EXERCISE DESCRIPTION — Please go over the material below and count each line with the string "Predicted", giving only the total.

WORKING DATA —
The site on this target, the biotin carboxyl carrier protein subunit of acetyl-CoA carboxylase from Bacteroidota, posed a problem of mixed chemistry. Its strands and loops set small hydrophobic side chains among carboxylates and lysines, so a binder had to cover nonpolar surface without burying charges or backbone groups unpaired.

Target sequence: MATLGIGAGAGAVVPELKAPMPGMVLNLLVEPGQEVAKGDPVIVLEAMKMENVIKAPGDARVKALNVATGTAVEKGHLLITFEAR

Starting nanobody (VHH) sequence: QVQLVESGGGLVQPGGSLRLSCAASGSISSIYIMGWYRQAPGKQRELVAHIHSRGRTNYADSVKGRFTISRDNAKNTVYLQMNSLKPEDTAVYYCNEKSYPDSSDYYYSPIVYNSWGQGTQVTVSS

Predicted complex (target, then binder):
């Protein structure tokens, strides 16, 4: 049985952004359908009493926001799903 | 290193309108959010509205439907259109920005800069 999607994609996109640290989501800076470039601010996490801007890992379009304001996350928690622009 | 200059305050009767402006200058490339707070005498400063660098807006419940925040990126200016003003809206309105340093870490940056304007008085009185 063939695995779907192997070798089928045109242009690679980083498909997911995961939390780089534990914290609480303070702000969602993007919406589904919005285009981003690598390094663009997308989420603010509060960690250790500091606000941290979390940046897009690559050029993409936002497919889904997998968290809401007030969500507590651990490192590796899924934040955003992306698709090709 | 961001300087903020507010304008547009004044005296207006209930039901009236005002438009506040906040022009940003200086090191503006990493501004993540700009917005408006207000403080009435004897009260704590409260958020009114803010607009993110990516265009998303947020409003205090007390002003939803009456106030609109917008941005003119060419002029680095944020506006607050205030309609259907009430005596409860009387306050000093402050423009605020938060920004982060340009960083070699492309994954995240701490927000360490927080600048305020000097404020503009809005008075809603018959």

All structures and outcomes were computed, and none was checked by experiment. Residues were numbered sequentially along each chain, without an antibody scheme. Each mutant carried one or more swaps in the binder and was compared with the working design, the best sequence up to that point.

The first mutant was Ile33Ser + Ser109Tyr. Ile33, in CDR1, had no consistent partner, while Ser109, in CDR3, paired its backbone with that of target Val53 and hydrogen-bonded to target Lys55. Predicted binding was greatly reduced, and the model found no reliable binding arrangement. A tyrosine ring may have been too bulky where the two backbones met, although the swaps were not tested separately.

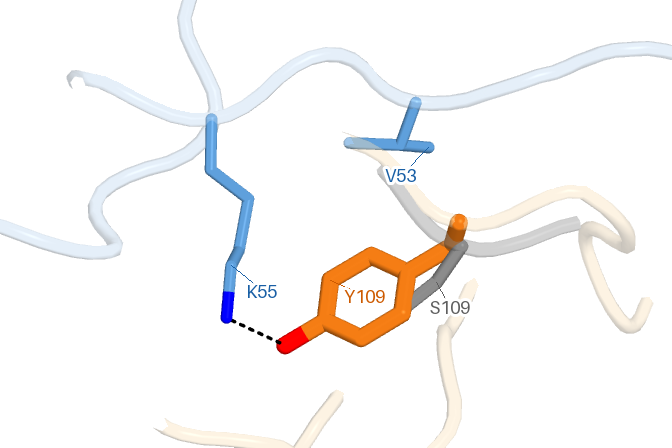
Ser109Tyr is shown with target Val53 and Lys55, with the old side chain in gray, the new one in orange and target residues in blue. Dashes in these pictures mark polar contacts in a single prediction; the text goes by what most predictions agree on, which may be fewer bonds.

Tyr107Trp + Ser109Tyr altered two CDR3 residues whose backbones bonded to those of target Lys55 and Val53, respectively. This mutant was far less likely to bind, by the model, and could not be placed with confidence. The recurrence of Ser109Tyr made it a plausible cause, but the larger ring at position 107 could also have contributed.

RESPONSE FOR THIS EXERCISE — 2